Stored records
##########
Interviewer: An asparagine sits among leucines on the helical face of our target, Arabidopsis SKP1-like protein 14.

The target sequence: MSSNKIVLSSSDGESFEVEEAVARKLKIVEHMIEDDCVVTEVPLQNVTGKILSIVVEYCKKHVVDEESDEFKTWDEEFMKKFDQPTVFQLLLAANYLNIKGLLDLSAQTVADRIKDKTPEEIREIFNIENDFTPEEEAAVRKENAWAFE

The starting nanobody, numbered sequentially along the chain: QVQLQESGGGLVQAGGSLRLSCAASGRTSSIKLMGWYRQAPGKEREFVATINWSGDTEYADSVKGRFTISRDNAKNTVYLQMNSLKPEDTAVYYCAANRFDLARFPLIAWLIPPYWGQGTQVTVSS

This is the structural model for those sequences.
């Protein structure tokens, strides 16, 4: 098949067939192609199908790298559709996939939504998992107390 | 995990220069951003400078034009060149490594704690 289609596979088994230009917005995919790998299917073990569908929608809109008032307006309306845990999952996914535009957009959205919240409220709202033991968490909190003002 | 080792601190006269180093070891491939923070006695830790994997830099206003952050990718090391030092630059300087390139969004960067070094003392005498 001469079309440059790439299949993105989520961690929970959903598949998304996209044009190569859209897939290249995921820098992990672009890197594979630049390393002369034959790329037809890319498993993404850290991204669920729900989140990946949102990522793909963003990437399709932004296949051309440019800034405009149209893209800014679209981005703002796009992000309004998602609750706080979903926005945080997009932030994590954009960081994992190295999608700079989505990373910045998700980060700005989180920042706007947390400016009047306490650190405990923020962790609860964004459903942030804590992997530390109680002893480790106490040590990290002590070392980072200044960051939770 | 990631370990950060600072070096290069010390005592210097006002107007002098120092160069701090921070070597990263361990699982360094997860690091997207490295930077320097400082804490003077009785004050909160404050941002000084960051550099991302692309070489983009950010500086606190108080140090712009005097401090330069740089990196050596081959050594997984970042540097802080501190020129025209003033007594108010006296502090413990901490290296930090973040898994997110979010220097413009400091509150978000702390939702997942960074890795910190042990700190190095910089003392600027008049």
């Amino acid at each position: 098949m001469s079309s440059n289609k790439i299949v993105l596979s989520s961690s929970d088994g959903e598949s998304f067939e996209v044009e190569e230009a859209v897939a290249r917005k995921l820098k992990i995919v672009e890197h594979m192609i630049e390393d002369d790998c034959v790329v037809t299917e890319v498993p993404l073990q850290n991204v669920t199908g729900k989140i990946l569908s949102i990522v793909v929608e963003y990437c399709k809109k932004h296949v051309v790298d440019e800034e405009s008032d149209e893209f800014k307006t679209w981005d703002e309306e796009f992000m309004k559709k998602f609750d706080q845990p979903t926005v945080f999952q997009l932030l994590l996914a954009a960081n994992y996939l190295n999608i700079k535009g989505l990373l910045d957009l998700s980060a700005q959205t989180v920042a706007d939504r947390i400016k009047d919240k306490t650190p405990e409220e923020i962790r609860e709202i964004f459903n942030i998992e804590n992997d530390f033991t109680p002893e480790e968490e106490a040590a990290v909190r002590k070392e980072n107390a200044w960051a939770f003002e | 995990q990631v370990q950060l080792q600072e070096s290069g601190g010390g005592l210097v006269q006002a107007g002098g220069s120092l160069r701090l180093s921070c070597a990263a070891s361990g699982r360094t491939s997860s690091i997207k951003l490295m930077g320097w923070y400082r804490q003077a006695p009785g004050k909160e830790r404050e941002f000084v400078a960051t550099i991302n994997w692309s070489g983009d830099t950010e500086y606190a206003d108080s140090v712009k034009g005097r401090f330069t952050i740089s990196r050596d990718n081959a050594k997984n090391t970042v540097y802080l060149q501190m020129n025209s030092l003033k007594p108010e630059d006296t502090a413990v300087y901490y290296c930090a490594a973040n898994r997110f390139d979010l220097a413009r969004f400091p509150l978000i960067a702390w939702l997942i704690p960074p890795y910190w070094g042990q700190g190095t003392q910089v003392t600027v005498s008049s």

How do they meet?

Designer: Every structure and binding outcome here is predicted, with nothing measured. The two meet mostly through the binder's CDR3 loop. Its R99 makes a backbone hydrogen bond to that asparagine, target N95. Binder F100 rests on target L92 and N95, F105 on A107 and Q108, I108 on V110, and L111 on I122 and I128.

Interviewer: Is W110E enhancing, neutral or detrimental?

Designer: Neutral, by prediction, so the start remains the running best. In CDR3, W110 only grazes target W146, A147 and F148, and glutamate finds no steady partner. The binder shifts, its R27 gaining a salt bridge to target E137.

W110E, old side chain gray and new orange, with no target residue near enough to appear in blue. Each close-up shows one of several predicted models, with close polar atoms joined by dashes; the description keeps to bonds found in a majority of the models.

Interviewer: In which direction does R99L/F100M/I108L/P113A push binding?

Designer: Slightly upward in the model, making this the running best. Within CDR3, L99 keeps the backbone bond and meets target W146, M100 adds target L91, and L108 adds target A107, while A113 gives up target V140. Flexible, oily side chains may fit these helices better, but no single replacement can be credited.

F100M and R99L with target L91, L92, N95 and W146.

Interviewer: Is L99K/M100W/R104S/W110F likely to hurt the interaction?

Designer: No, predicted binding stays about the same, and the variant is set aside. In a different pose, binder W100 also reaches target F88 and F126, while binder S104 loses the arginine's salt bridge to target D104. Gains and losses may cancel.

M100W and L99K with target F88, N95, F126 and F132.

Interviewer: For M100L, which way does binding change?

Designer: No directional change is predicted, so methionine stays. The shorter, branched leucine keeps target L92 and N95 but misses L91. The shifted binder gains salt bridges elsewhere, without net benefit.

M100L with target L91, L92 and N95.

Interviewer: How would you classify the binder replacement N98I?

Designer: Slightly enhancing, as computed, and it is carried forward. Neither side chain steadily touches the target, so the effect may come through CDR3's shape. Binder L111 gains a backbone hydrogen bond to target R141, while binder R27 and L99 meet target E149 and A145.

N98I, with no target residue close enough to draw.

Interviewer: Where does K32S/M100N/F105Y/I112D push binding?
##########
**Task brief**
Every line of the data must appear again in the answer, exactly as written.

**Response to this exercise**
Interviewer: An asparagine sits among leucines on the helical face of our target, Arabidopsis SKP1-like protein 14.

The target sequence: MSSNKIVLSSSDGESFEVEEAVARKLKIVEHMIEDDCVVTEVPLQNVTGKILSIVVEYCKKHVVDEESDEFKTWDEEFMKKFDQPTVFQLLLAANYLNIKGLLDLSAQTVADRIKDKTPEEIREIFNIENDFTPEEEAAVRKENAWAFE

The starting nanobody, numbered sequentially along the chain: QVQLQESGGGLVQAGGSLRLSCAASGRTSSIKLMGWYRQAPGKEREFVATINWSGDTEYADSVKGRFTISRDNAKNTVYLQMNSLKPEDTAVYYCAANRFDLARFPLIAWLIPPYWGQGTQVTVSS

This is the structural model for those sequences.
């Protein structure tokens, strides 16, 4: 098949067939192609199908790298559709996939939504998992107390 | 995990220069951003400078034009060149490594704690 289609596979088994230009917005995919790998299917073990569908929608809109008032307006309306845990999952996914535009957009959205919240409220709202033991968490909190003002 | 080792601190006269180093070891491939923070006695830790994997830099206003952050990718090391030092630059300087390139969004960067070094003392005498 001469079309440059790439299949993105989520961690929970959903598949998304996209044009190569859209897939290249995921820098992990672009890197594979630049390393002369034959790329037809890319498993993404850290991204669920729900989140990946949102990522793909963003990437399709932004296949051309440019800034405009149209893209800014679209981005703002796009992000309004998602609750706080979903926005945080997009932030994590954009960081994992190295999608700079989505990373910045998700980060700005989180920042706007947390400016009047306490650190405990923020962790609860964004459903942030804590992997530390109680002893480790106490040590990290002590070392980072200044960051939770 | 990631370990950060600072070096290069010390005592210097006002107007002098120092160069701090921070070597990263361990699982360094997860690091997207490295930077320097400082804490003077009785004050909160404050941002000084960051550099991302692309070489983009950010500086606190108080140090712009005097401090330069740089990196050596081959050594997984970042540097802080501190020129025209003033007594108010006296502090413990901490290296930090973040898994997110979010220097413009400091509150978000702390939702997942960074890795910190042990700190190095910089003392600027008049």
């Amino acid at each position: 098949m001469s079309s440059n289609k790439i299949v993105l596979s989520s961690s929970d088994g959903e598949s998304f067939e996209v044009e190569e230009a859209v897939a290249r917005k995921l820098k992990i995919v672009e890197h594979m192609i630049e390393d002369d790998c034959v790329v037809t299917e890319v498993p993404l073990q850290n991204v669920t199908g729900k989140i990946l569908s949102i990522v793909v929608e963003y990437c399709k809109k932004h296949v051309v790298d440019e800034e405009s008032d149209e893209f800014k307006t679209w981005d703002e309306e796009f992000m309004k559709k998602f609750d706080q845990p979903t926005v945080f999952q997009l932030l994590l996914a954009a960081n994992y996939l190295n999608i700079k535009g989505l990373l910045d957009l998700s980060a700005q959205t989180v920042a706007d939504r947390i400016k009047d919240k306490t650190p405990e409220e923020i962790r609860e709202i964004f459903n942030i998992e804590n992997d530390f033991t109680p002893e480790e968490e106490a040590a990290v909190r002590k070392e980072n107390a200044w960051a939770f003002e | 995990q990631v370990q950060l080792q600072e070096s290069g601190g010390g005592l210097v006269q006002a107007g002098g220069s120092l160069r701090l180093s921070c070597a990263a070891s361990g699982r360094t491939s997860s690091i997207k951003l490295m930077g320097w923070y400082r804490q003077a006695p009785g004050k909160e830790r404050e941002f000084v400078a960051t550099i991302n994997w692309s070489g983009d830099t950010e500086y606190a206003d108080s140090v712009k034009g005097r401090f330069t952050i740089s990196r050596d990718n081959a050594k997984n090391t970042v540097y802080l060149q501190m020129n025209s030092l003033k007594p108010e630059d006296t502090a413990v300087y901490y290296c930090a490594a973040n898994r997110f390139d979010l220097a413009r969004f400091p509150l978000i960067a702390w939702l997942i704690p960074p890795y910190w070094g042990q700190g190095t003392q910089v003392t600027v005498s008049s």

How do they meet?

Designer: Every structure and binding outcome here is predicted, with nothing measured. The two meet mostly through the binder's CDR3 loop. Its R99 makes a backbone hydrogen bond to that asparagine, target N95. Binder F100 rests on target L92 and N95, F105 on A107 and Q108, I108 on V110, and L111 on I122 and I128.

Interviewer: Is W110E enhancing, neutral or detrimental?

Designer: Neutral, by prediction, so the start remains the running best. In CDR3, W110 only grazes target W146, A147 and F148, and glutamate finds no steady partner. The binder shifts, its R27 gaining a salt bridge to target E137.

W110E, old side chain gray and new orange, with no target residue near enough to appear in blue. Each close-up shows one of several predicted models, with close polar atoms joined by dashes; the description keeps to bonds found in a majority of the models.

Interviewer: In which direction does R99L/F100M/I108L/P113A push binding?

Designer: Slightly upward in the model, making this the running best. Within CDR3, L99 keeps the backbone bond and meets target W146, M100 adds target L91, and L108 adds target A107, while A113 gives up target V140. Flexible, oily side chains may fit these helices better, but no single replacement can be credited.

F100M and R99L with target L91, L92, N95 and W146.

Interviewer: Is L99K/M100W/R104S/W110F likely to hurt the interaction?

Designer: No, predicted binding stays about the same, and the variant is set aside. In a different pose, binder W100 also reaches target F88 and F126, while binder S104 loses the arginine's salt bridge to target D104. Gains and losses may cancel.

M100W and L99K with target F88, N95, F126 and F132.

Interviewer: For M100L, which way does binding change?

Designer: No directional change is predicted, so methionine stays. The shorter, branched leucine keeps target L92 and N95 but misses L91. The shifted binder gains salt bridges elsewhere, without net benefit.

M100L with target L91, L92 and N95.

Interviewer: How would you classify the binder replacement N98I?

Designer: Slightly enhancing, as computed, and it is carried forward. Neither side chain steadily touches the target, so the effect may come through CDR3's shape. Binder L111 gains a backbone hydrogen bond to target R141, while binder R27 and L99 meet target E149 and A145.

N98I, with no target residue close enough to draw.

Interviewer: Where does K32S/M100N/F105Y/I112D push binding?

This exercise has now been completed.